Have you ever been asked to do anything that you didn’t feel up to, or qualified for, or deserving of? That’s the allegory of Thomas Covenant.

Have you ever had your flawless character corrupted by external evil, forcing you to face an insurmountable task alone because it is your self-appointed duty to vanquish it, and asking others for help might endanger them, so against all odds you go it alone? That is the allegory of Frodo.

Thomas Covenant = Pressed into political/military service, do the best you can while screwing up left and right due to your own limitations.

Frodo Baggins = Diagnosed with cancer, you kill the cancer by yourself with meditation instead of going to a doctor and getting chemo.

Ellis Dee, would you consider posting your “Tolkien’s story is about perfect creatures who have no flaws” comment as a separate thread? It’d be a bit of a lightning rod for book-fans, but I’d also hope it might begin a discussion about character development (or lack of) in the trilogy.

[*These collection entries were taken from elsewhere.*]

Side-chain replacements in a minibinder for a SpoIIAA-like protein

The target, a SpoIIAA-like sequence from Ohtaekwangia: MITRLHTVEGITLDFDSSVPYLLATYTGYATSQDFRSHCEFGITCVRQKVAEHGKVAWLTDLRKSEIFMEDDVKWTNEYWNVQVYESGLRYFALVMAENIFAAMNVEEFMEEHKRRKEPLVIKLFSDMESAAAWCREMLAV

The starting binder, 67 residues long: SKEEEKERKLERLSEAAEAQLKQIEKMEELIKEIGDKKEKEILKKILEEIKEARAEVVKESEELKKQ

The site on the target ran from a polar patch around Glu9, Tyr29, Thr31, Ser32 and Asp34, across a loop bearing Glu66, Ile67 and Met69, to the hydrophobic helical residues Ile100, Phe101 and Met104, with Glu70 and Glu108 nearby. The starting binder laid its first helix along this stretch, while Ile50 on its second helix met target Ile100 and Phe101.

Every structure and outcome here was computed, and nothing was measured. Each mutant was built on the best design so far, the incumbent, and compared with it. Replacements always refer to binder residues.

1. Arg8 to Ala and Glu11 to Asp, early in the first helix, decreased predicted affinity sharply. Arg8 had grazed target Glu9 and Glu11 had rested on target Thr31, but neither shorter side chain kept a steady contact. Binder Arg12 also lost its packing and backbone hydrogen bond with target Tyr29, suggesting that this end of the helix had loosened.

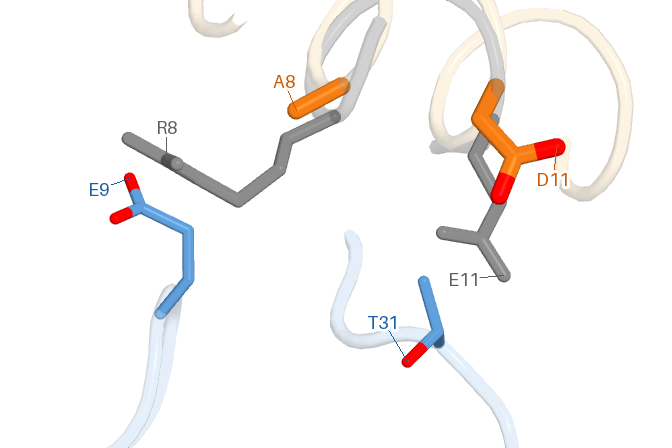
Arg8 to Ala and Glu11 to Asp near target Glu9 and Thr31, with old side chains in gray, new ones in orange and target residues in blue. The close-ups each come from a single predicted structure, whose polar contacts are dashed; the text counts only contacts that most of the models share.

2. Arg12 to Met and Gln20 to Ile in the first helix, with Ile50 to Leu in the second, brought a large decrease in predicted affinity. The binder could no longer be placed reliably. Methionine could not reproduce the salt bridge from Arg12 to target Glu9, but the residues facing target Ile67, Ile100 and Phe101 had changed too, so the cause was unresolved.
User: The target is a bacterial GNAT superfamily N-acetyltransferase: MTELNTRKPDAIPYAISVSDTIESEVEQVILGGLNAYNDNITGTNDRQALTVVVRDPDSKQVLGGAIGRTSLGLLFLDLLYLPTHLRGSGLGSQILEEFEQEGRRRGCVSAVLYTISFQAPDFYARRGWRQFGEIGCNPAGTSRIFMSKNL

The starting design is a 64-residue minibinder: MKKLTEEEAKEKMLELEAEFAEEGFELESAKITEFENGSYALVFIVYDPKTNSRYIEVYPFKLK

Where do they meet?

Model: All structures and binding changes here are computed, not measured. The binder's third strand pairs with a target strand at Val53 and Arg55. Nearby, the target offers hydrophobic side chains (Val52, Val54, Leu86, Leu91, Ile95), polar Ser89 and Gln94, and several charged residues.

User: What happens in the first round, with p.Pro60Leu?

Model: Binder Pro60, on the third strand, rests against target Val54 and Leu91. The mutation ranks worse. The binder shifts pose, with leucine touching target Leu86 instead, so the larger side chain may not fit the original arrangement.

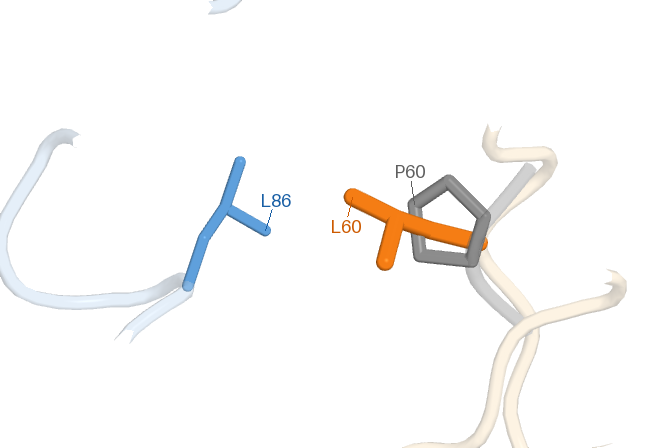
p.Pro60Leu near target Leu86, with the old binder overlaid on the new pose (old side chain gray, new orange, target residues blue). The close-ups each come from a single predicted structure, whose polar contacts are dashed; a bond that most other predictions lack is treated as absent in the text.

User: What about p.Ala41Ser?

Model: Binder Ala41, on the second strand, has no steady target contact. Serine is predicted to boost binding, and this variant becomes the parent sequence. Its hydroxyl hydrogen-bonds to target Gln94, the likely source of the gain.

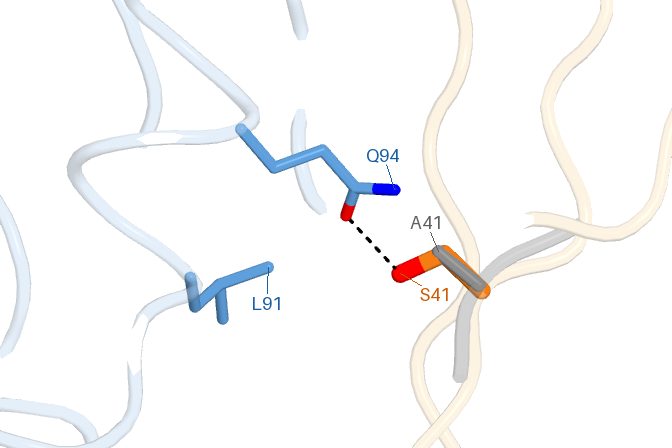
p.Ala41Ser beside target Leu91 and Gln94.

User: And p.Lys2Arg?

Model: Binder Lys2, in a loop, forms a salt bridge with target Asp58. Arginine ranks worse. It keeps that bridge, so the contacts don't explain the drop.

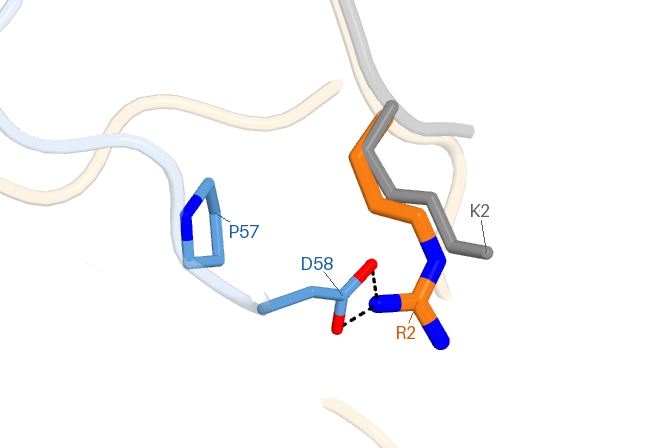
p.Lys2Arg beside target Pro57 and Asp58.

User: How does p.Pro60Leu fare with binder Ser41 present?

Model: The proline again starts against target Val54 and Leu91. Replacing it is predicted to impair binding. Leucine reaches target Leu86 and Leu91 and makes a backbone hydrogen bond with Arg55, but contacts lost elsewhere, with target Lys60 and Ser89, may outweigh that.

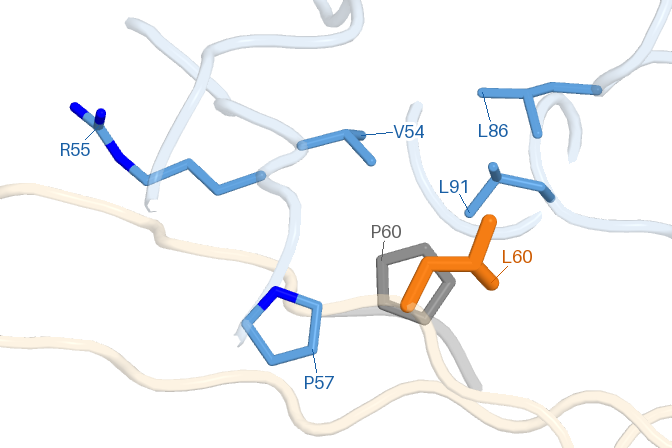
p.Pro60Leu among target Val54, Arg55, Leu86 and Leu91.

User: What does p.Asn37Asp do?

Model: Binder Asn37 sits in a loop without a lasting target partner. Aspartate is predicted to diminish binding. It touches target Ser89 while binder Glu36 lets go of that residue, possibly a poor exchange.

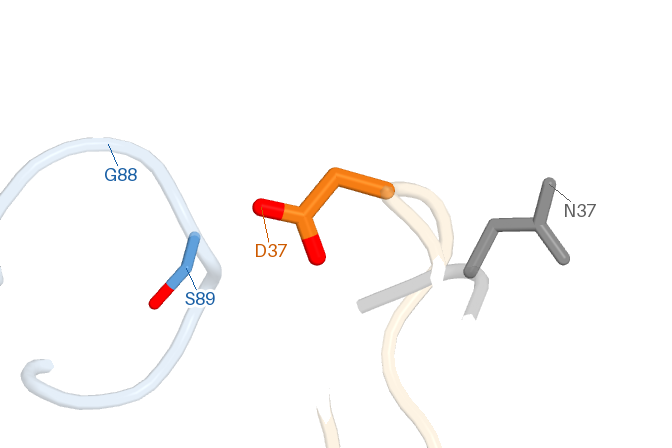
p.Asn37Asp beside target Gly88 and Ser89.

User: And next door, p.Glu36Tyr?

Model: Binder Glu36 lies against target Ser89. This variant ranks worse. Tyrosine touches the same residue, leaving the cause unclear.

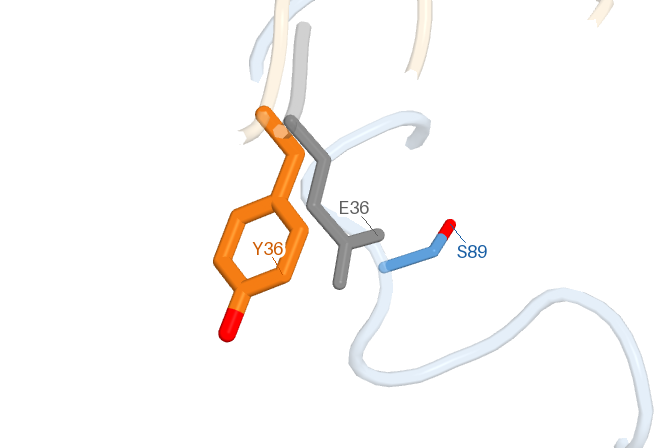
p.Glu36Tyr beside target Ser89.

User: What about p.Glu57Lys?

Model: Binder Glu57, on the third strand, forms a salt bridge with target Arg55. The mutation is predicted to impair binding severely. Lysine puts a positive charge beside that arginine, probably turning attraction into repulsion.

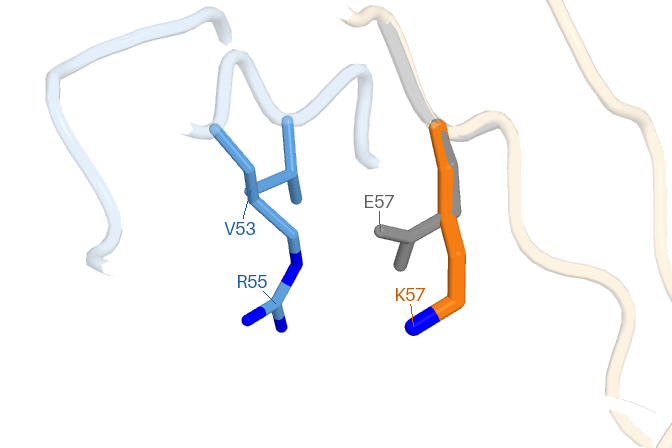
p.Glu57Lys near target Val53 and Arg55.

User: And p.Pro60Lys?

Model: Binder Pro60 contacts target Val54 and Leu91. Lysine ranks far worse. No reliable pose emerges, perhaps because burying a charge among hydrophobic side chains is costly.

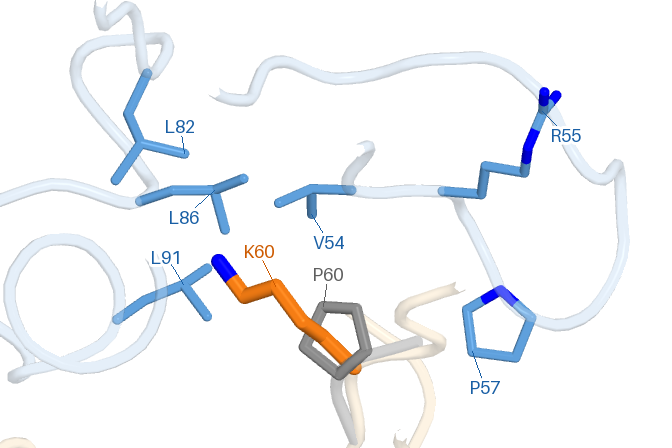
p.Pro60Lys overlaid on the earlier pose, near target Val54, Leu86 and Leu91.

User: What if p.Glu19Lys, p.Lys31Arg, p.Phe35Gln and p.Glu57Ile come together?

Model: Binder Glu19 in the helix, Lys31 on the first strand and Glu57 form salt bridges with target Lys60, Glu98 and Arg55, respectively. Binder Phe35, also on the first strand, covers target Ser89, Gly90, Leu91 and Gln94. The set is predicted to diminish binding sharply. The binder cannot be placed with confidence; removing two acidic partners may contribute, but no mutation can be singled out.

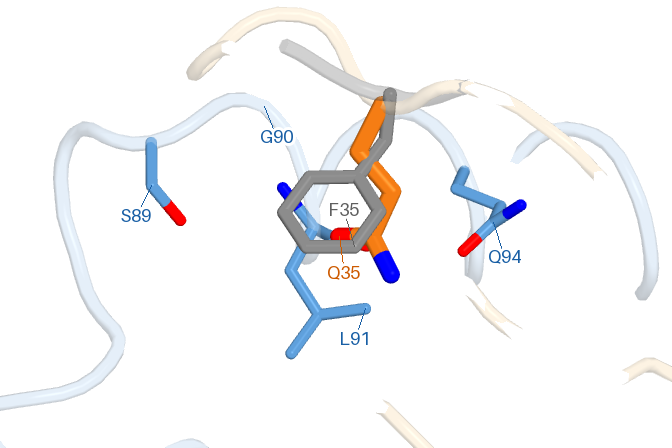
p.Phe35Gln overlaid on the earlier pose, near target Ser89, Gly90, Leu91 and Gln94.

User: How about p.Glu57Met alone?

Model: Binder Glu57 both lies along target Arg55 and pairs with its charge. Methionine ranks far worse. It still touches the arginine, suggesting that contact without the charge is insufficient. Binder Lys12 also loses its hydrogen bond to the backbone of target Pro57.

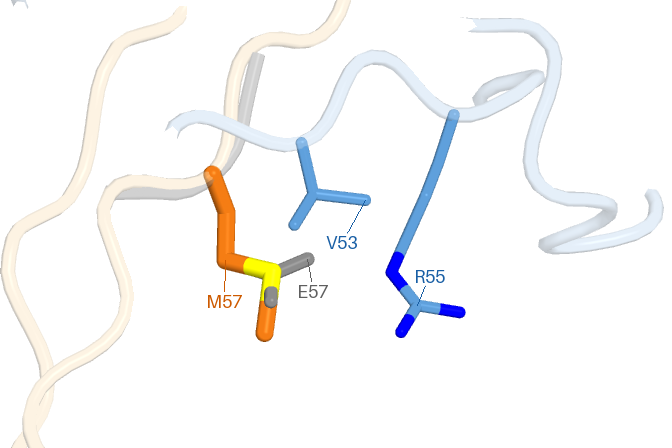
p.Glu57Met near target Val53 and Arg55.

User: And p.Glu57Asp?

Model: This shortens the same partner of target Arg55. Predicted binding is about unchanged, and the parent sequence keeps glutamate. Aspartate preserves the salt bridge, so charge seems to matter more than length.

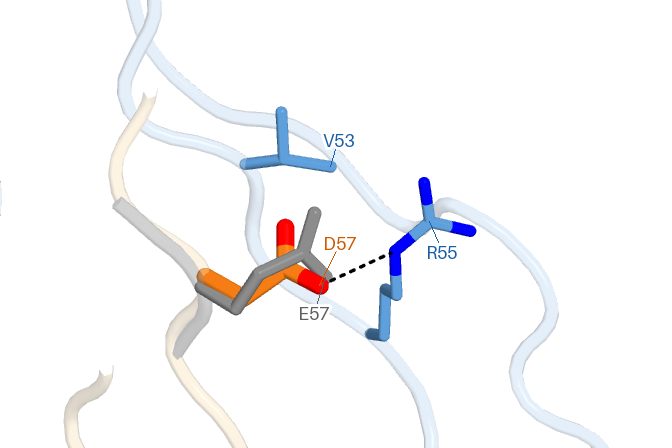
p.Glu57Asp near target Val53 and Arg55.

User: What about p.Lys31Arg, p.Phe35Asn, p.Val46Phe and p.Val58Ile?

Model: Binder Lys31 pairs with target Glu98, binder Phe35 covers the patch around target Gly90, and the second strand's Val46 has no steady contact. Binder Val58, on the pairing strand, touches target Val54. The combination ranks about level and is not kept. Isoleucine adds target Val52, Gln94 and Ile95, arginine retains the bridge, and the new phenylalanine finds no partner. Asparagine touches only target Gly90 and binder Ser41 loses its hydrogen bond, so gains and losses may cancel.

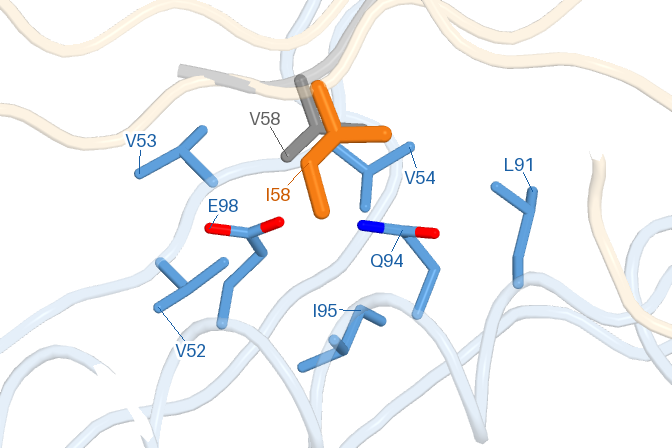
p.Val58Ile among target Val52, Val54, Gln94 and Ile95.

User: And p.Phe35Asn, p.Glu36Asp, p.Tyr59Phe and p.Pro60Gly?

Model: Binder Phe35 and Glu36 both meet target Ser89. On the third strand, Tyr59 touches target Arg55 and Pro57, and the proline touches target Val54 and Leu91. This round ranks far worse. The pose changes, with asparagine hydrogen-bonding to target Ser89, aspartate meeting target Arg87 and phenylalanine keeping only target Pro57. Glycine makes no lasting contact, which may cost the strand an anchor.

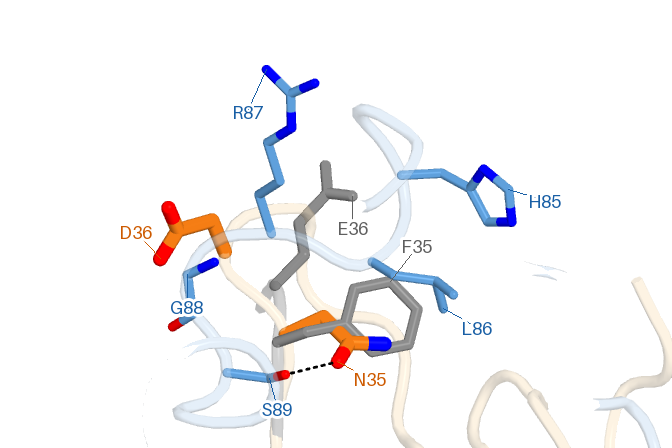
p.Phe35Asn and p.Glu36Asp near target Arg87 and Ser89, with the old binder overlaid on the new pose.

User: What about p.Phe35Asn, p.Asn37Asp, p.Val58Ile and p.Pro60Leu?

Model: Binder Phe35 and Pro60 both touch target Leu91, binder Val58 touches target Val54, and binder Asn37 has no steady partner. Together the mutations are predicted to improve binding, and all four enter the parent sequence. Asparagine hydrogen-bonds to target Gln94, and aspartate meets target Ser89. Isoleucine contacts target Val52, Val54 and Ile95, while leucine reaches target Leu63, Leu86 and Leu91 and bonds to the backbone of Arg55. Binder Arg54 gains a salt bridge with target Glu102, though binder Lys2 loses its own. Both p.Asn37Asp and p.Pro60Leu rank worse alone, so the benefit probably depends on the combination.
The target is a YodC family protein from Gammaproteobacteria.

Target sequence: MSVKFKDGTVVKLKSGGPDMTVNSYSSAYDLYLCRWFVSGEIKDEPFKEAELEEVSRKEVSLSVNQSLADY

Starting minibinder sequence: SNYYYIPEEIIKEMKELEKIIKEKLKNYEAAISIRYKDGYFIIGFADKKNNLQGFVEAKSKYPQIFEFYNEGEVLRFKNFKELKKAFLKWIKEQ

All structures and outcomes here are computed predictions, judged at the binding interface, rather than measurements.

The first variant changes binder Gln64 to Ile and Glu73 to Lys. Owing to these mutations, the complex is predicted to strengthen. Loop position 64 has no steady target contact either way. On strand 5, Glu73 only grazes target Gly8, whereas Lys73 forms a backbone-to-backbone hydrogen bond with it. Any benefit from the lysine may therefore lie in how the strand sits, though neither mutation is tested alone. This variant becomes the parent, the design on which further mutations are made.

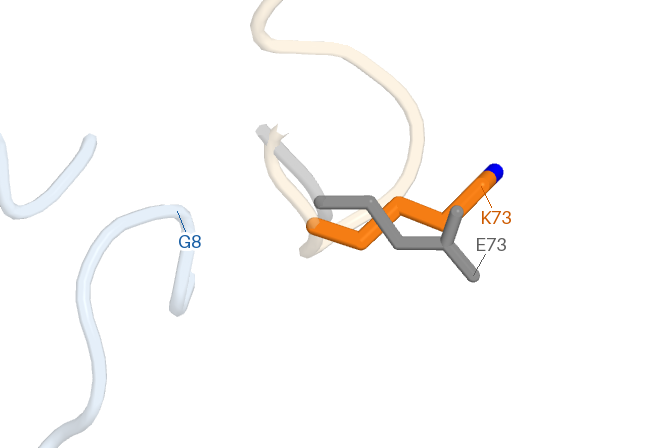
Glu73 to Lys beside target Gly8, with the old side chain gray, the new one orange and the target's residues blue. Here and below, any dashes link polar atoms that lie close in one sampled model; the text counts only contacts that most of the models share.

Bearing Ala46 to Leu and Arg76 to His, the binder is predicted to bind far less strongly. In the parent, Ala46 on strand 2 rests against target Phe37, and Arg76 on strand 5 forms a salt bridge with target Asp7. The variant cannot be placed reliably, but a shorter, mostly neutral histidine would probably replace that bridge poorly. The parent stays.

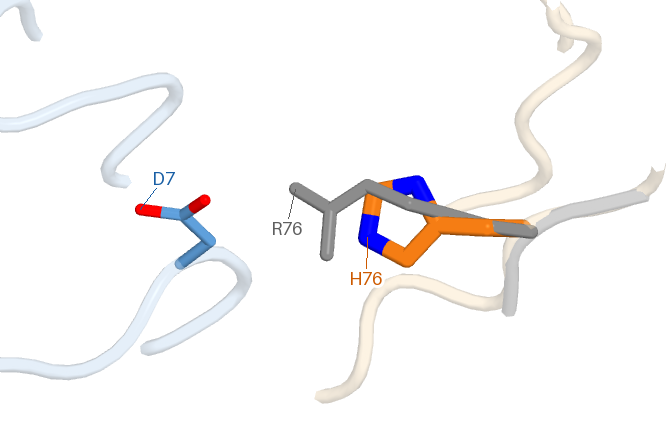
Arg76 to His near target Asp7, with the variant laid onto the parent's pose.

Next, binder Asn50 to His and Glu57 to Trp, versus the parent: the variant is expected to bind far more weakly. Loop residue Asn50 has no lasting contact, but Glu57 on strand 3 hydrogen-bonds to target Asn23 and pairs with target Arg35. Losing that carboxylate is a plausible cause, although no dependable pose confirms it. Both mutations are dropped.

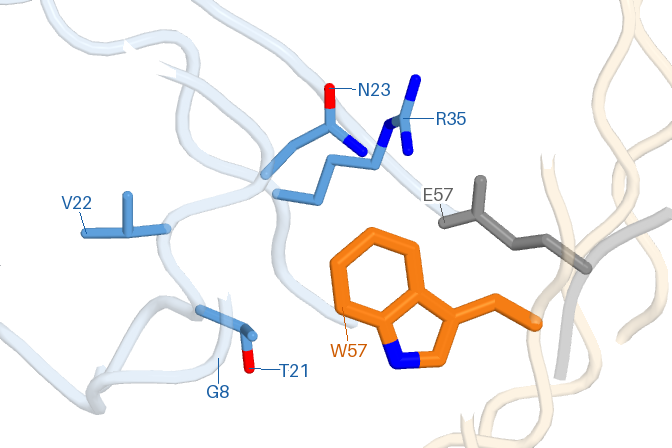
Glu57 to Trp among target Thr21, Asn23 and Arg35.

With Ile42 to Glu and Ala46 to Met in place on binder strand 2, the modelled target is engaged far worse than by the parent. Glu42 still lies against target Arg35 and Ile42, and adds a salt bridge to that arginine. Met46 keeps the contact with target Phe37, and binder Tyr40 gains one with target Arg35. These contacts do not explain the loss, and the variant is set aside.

Sure, I’ll take the fall for you. :slight_smile:

The second Thomas Covenant trilogy is much weaker than the first, but I do much prefer the first to the Lord of the Rings trilogy.

I agree wholeheartedly.

Here’s that new thread, squeegee

I have to say, Ellis Dee, I’d also love to see a discussion on the character developement (or lack there of, depending upon your POV) of Tolkien’s characters.

If you do in fact start such a thread, be sure to let me know! :wink:

Whoops! Guess I should refresh a given page before I actually respond to it, eh? That’ll learn me. I’m off to check out the new thread. (-:

FWIW, I’d take the opposite side of your proposition. For the most part, I’m satisfied with the growth of the main characters in the novels. Your milage did vary, which I find interesting.